Data entries:
%%
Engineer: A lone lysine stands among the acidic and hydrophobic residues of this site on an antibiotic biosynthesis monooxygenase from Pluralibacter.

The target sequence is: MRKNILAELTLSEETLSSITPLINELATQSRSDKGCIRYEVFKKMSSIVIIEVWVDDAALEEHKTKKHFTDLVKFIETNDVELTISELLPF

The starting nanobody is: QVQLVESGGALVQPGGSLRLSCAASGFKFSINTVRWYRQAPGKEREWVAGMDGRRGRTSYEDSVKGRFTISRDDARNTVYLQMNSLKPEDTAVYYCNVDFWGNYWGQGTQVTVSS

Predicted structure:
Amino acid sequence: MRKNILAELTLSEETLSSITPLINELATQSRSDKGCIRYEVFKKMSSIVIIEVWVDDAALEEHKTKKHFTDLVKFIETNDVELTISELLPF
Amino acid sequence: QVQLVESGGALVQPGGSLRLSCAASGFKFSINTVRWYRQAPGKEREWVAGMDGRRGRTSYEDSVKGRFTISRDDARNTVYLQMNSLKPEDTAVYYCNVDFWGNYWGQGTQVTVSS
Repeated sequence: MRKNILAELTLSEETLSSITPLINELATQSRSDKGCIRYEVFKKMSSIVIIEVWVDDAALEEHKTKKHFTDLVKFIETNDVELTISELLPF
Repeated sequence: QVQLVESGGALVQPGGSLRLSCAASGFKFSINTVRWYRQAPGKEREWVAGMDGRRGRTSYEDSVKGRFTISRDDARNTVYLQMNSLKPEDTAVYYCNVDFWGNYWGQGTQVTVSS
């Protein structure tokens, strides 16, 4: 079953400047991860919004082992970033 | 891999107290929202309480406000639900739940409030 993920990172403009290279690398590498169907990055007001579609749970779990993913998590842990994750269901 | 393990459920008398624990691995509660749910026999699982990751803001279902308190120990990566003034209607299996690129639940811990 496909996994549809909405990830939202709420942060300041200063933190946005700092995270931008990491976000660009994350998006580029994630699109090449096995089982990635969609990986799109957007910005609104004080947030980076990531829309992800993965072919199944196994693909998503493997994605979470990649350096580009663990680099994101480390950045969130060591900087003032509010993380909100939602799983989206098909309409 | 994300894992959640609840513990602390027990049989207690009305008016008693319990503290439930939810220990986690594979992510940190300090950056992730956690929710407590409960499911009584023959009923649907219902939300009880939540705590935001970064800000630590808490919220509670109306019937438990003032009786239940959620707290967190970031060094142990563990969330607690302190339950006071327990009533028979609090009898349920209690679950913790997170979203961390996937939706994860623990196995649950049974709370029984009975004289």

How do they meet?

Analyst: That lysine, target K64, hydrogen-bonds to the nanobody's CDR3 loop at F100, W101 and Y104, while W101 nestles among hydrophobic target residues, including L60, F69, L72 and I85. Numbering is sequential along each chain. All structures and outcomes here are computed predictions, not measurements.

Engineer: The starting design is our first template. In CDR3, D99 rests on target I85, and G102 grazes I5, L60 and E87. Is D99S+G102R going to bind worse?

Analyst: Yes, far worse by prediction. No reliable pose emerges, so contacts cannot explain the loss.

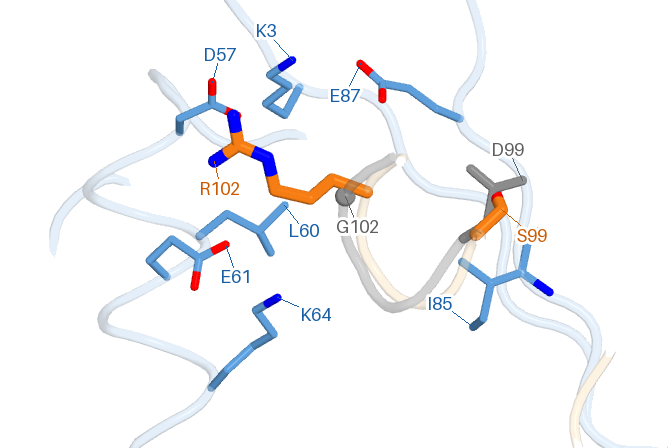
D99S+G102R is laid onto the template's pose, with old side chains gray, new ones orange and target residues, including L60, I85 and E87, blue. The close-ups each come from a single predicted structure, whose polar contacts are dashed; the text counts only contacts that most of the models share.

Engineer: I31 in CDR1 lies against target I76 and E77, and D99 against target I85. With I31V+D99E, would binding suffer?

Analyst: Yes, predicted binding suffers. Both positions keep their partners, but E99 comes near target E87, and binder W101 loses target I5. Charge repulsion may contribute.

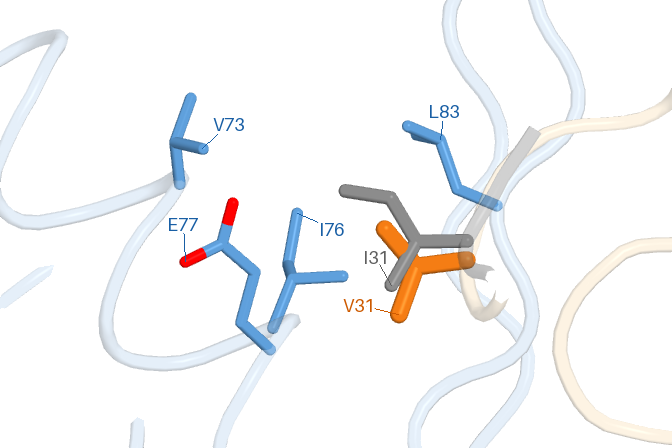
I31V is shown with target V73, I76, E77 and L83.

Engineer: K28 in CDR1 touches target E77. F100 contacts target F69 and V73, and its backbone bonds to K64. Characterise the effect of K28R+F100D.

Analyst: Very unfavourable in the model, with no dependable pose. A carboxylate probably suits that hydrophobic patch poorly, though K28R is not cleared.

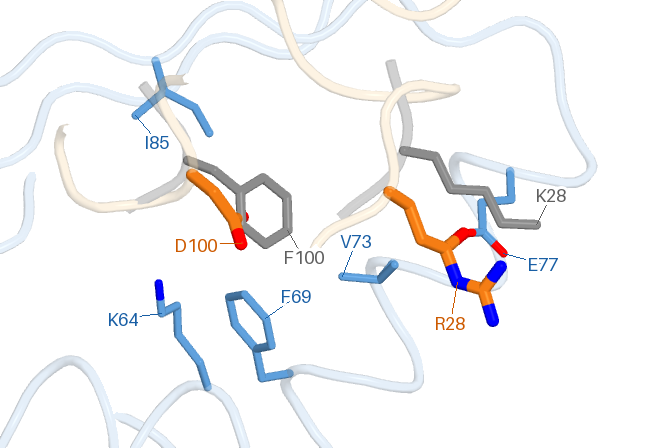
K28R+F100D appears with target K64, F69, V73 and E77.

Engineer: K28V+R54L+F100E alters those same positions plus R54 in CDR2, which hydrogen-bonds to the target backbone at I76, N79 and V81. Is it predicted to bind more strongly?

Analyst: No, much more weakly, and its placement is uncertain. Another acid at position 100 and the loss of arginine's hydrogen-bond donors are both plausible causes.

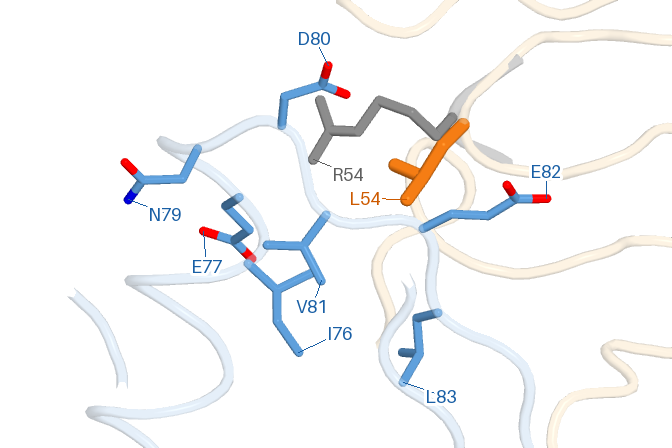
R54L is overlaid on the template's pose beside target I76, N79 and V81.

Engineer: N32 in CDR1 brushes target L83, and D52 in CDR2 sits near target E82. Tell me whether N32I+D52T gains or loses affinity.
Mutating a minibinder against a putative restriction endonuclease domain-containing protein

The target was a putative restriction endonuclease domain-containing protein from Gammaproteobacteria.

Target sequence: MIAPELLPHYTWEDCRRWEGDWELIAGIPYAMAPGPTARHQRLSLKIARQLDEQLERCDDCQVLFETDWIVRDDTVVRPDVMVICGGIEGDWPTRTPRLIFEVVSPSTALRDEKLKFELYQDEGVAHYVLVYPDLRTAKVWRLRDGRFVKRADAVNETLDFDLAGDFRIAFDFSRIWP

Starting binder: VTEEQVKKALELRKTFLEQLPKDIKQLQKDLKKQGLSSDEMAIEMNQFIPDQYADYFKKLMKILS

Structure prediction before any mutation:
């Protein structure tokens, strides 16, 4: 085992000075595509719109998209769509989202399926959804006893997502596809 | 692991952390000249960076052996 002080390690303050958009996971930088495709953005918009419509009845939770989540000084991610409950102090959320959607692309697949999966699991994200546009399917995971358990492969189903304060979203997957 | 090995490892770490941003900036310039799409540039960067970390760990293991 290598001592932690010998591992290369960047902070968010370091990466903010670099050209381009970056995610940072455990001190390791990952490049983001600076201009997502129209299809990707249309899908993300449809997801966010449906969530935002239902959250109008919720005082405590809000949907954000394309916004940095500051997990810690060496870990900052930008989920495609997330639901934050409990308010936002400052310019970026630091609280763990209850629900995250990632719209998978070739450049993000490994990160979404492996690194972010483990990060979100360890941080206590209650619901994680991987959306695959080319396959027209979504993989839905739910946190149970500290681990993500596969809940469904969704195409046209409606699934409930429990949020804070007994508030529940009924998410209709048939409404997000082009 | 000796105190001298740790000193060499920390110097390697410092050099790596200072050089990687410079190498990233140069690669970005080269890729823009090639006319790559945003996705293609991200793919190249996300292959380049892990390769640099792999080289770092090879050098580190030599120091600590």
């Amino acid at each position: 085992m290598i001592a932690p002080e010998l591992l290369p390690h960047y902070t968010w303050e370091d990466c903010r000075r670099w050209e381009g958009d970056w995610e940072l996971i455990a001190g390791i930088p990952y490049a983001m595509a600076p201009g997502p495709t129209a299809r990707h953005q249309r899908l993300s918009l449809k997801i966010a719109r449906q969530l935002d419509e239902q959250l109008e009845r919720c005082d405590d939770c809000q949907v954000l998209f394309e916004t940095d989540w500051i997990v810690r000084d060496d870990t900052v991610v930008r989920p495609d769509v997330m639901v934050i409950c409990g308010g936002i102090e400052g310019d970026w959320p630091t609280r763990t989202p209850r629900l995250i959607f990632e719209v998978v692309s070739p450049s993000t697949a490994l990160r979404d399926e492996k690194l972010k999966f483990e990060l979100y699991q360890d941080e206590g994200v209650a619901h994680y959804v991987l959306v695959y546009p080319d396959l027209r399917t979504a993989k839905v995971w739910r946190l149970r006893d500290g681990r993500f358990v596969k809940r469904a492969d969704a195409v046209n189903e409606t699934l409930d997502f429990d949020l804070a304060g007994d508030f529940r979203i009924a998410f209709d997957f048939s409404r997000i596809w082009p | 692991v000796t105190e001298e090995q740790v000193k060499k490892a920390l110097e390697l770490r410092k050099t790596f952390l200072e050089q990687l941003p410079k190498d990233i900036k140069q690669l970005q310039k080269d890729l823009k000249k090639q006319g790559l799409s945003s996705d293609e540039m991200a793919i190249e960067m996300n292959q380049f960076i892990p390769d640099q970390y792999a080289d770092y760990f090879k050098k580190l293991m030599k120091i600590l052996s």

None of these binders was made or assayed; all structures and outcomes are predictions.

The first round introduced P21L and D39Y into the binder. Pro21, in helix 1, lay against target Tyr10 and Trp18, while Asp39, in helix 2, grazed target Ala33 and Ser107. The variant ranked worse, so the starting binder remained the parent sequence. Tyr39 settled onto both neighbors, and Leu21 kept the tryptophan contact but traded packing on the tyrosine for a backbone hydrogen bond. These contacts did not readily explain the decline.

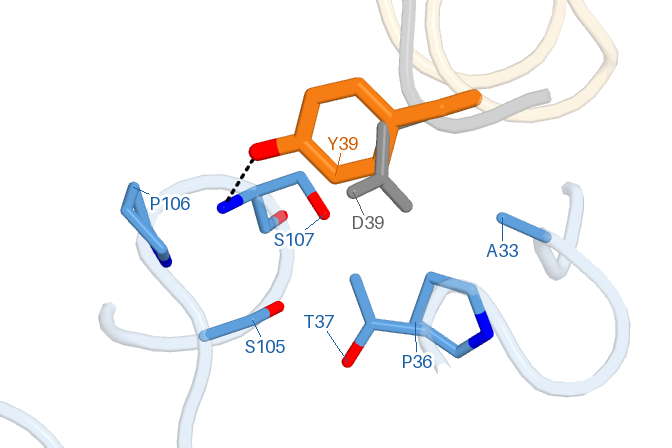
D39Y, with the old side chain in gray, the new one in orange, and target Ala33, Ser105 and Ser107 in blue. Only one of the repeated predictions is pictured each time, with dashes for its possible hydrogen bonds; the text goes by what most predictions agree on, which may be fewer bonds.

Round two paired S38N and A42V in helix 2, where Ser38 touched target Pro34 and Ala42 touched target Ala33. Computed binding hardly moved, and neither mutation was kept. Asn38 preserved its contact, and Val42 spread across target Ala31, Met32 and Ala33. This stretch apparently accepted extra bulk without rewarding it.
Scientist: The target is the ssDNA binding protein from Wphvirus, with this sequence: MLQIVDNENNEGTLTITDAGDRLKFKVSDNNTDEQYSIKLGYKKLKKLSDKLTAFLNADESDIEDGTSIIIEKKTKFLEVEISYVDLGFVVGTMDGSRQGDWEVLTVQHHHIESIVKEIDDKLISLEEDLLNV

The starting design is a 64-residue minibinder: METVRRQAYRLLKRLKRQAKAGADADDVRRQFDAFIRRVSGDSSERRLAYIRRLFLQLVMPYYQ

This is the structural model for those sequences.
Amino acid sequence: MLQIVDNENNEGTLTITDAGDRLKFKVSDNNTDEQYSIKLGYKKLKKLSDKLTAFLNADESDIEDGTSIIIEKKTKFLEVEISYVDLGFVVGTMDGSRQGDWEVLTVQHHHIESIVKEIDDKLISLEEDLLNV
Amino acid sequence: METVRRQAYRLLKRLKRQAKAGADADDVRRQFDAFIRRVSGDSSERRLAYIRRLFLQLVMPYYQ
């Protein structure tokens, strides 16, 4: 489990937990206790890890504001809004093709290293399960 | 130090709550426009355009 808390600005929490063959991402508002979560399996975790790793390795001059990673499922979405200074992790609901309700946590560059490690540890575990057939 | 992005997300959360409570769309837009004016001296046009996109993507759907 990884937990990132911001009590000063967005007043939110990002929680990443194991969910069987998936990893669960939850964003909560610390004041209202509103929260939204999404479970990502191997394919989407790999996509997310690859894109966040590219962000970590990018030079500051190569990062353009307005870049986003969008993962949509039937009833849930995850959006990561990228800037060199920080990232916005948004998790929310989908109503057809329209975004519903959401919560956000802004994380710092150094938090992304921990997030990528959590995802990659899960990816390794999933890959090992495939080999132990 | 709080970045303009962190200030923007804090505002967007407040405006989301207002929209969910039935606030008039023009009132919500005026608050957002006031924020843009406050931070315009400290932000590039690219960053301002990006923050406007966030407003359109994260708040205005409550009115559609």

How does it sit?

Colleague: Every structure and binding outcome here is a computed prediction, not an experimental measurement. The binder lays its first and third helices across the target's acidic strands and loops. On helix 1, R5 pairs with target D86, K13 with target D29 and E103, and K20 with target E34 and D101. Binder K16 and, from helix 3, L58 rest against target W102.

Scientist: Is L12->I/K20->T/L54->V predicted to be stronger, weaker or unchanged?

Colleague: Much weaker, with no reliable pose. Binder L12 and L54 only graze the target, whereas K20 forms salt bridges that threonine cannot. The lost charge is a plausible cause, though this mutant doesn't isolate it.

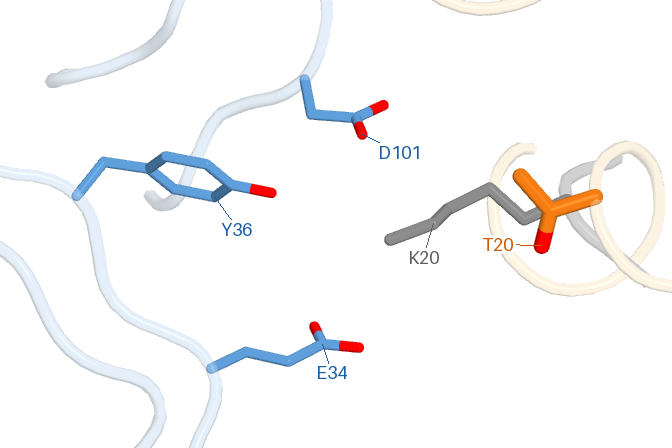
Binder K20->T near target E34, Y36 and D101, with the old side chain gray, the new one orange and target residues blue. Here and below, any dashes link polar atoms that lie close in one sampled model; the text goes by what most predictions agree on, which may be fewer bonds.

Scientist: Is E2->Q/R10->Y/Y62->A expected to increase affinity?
%%
- _ABOUT THIS TASK_:
Among the lines of the data above, some may hold the word "loss"; report how many, as a single number.

- _RESULT OF THIS EXERCISE_:
2